*SUPPLIED RECORDS:*
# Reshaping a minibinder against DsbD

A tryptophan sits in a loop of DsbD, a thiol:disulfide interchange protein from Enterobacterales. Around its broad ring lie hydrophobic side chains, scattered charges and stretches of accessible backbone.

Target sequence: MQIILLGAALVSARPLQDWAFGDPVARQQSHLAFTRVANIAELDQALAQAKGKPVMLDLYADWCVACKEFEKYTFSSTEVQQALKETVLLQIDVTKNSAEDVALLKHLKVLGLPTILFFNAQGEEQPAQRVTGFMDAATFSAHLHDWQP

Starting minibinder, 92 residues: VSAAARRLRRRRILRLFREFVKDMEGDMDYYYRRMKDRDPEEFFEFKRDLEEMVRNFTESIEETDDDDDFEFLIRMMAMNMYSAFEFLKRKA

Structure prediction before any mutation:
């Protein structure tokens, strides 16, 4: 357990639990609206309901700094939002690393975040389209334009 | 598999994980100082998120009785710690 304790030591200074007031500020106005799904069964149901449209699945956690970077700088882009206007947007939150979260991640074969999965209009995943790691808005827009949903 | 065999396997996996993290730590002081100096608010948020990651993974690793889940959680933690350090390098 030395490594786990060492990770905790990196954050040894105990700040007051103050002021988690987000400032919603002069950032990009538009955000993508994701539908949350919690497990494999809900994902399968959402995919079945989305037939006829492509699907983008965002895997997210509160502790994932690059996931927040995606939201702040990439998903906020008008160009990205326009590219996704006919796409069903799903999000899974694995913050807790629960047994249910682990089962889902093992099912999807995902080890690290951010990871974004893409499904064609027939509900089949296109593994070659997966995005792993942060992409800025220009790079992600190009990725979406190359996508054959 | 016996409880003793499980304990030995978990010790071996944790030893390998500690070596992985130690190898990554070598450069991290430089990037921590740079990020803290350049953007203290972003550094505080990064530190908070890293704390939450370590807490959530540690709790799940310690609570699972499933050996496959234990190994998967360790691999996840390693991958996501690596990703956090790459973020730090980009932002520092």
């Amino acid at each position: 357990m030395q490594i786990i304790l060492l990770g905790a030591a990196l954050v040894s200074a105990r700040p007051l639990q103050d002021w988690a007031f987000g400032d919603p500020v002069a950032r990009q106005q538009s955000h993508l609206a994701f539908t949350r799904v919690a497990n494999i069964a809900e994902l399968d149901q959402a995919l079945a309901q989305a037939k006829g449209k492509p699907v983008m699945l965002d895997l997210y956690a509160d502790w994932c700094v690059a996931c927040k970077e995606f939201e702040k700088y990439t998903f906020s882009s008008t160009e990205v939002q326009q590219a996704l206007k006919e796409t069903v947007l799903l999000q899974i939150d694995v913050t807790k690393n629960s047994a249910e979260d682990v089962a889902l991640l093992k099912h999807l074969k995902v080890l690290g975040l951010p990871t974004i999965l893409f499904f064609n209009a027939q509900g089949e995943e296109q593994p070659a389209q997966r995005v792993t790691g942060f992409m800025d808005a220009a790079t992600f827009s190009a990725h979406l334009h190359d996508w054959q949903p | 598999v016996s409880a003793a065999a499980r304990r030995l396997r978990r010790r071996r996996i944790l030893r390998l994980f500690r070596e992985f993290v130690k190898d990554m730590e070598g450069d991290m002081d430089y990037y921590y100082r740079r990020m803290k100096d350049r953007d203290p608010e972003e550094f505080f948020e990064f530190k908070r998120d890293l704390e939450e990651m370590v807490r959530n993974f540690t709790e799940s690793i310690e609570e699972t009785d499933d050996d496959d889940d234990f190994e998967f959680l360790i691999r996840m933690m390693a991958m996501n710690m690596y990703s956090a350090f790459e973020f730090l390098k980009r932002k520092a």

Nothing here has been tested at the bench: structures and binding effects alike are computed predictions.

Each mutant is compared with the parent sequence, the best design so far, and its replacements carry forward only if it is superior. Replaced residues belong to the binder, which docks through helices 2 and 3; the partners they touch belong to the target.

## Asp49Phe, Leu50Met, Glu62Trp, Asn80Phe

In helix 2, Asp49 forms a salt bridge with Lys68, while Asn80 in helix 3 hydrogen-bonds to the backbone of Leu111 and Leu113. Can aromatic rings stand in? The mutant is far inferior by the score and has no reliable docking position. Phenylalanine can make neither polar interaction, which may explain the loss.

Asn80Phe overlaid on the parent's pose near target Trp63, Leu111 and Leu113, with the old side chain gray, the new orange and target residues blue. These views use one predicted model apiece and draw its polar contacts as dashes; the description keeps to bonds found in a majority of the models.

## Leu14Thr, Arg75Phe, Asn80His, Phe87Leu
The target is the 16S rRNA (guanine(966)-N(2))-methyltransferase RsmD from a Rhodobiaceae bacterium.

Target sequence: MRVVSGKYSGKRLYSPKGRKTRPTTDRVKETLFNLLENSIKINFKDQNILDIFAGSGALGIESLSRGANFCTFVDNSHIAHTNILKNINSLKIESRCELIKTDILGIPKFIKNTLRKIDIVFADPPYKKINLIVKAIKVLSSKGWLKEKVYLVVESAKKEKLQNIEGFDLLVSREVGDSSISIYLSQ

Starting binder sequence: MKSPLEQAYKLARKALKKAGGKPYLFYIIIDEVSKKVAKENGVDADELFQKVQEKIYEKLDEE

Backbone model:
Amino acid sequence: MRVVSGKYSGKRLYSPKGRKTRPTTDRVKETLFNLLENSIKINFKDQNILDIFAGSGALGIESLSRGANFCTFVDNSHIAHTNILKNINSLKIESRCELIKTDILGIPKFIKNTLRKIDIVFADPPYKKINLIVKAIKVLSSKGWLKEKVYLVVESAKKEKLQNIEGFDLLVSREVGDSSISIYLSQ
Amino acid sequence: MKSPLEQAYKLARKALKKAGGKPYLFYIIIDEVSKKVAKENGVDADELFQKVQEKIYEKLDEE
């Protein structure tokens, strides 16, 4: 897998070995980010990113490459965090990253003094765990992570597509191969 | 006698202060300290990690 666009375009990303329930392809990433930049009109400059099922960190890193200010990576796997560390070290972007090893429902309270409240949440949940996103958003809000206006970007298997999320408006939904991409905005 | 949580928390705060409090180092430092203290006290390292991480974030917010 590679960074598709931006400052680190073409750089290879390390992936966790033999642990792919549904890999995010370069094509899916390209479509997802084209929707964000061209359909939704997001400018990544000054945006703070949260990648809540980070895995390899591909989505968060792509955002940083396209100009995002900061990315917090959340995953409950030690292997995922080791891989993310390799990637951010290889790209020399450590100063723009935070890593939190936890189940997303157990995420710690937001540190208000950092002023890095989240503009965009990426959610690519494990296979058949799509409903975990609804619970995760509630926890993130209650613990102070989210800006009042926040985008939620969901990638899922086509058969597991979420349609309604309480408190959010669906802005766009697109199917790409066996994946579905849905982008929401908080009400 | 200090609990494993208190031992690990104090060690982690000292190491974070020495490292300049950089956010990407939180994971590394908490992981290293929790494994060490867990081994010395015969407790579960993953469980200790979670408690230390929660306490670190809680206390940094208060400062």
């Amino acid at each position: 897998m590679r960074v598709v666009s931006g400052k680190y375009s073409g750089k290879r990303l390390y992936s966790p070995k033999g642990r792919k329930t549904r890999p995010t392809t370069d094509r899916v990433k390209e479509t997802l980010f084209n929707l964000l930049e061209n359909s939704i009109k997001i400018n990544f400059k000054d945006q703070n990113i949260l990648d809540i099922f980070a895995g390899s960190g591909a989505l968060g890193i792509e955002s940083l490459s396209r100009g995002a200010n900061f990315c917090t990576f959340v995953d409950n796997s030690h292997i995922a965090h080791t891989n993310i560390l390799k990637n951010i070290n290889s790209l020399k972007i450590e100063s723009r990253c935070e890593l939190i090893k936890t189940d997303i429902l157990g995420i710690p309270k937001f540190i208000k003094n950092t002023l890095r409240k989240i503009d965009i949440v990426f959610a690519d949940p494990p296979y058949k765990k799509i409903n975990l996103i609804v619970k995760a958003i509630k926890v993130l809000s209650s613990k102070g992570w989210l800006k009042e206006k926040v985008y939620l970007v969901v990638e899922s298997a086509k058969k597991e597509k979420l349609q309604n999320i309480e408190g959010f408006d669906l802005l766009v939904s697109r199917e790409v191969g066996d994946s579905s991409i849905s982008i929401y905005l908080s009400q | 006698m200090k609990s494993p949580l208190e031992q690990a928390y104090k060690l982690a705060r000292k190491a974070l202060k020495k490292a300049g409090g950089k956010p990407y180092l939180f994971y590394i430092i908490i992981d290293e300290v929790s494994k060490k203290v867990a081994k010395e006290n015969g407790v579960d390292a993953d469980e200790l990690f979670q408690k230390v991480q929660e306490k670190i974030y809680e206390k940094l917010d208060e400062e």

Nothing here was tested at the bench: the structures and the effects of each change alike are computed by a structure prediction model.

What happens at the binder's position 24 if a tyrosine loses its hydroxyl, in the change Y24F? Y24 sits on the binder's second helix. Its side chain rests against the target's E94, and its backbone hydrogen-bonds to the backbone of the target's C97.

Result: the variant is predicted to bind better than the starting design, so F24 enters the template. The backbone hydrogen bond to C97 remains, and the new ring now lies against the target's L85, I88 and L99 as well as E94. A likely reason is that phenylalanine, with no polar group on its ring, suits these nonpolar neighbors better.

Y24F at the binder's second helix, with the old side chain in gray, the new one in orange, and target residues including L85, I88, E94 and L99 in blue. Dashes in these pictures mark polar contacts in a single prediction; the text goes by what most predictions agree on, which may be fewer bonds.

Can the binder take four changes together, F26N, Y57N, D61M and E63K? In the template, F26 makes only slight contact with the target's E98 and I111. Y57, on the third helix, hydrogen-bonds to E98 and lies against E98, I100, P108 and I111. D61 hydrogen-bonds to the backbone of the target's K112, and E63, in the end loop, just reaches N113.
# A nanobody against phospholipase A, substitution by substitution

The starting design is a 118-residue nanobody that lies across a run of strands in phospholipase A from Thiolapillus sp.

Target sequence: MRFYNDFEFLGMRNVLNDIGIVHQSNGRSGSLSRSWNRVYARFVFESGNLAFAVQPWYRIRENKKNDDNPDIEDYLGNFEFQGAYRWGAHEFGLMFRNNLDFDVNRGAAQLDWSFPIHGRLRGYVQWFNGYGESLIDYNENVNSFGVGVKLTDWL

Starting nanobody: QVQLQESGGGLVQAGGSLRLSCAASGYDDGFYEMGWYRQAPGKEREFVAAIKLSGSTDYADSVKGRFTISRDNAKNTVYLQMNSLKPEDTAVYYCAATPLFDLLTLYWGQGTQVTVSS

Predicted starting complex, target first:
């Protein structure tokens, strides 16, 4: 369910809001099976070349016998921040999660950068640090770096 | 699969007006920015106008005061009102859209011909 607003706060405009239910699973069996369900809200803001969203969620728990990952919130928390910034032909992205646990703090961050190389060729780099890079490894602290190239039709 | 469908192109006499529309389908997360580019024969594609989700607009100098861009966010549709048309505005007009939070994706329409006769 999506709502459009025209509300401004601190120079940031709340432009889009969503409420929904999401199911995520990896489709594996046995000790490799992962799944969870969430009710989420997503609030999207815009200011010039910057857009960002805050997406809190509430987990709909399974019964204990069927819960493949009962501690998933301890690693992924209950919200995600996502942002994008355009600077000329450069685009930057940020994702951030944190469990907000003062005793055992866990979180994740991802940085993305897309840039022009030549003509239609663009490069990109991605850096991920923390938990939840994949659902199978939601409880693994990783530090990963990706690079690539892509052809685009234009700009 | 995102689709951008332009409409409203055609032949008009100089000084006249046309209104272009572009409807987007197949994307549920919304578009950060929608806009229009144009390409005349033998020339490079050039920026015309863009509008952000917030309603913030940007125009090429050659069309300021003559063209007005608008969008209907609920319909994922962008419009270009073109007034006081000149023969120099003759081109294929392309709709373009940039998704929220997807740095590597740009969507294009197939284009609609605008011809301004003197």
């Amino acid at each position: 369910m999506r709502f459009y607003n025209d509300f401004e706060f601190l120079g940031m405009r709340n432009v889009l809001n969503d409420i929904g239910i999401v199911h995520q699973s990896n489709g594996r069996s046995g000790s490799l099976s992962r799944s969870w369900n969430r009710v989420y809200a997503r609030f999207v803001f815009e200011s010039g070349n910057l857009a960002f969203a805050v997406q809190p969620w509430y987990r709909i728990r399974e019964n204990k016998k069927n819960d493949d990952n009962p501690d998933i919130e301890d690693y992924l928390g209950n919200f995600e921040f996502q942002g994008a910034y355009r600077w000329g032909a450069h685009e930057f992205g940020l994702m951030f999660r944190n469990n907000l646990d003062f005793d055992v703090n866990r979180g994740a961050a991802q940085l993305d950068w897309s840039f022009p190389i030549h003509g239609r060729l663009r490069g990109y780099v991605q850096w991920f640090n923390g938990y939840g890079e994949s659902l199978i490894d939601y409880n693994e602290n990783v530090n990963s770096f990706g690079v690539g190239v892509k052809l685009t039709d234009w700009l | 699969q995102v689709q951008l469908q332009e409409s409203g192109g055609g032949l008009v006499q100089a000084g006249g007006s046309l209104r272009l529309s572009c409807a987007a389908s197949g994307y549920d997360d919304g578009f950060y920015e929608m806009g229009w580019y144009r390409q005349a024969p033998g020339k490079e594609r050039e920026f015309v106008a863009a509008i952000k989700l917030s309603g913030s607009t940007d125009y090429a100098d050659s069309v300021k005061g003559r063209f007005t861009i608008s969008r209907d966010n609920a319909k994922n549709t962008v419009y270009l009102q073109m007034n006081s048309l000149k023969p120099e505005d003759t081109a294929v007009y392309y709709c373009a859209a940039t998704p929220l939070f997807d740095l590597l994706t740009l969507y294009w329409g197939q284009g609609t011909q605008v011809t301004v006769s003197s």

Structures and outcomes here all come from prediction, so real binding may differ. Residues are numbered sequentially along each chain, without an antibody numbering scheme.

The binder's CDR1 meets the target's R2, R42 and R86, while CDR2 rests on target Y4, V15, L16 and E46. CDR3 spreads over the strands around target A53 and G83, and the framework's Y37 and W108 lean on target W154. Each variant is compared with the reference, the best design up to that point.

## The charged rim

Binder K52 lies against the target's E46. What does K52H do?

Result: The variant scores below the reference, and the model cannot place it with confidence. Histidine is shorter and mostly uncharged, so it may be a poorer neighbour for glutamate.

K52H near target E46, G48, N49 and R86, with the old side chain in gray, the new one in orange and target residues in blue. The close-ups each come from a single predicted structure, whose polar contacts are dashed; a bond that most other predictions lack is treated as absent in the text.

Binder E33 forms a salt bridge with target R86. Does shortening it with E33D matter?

*EXERCISE DIRECTIONS:* Reproduce exactly the line containing "## The charged rim" and every line after it through the end of the records above, and nothing else.

*EXERCISE SOLUTION:*
## The charged rim

Binder K52 lies against the target's E46. What does K52H do?

Result: The variant scores below the reference, and the model cannot place it with confidence. Histidine is shorter and mostly uncharged, so it may be a poorer neighbour for glutamate.

K52H near target E46, G48, N49 and R86, with the old side chain in gray, the new one in orange and target residues in blue. The close-ups each come from a single predicted structure, whose polar contacts are dashed; a bond that most other predictions lack is treated as absent in the text.

Binder E33 forms a salt bridge with target R86. Does shortening it with E33D matter?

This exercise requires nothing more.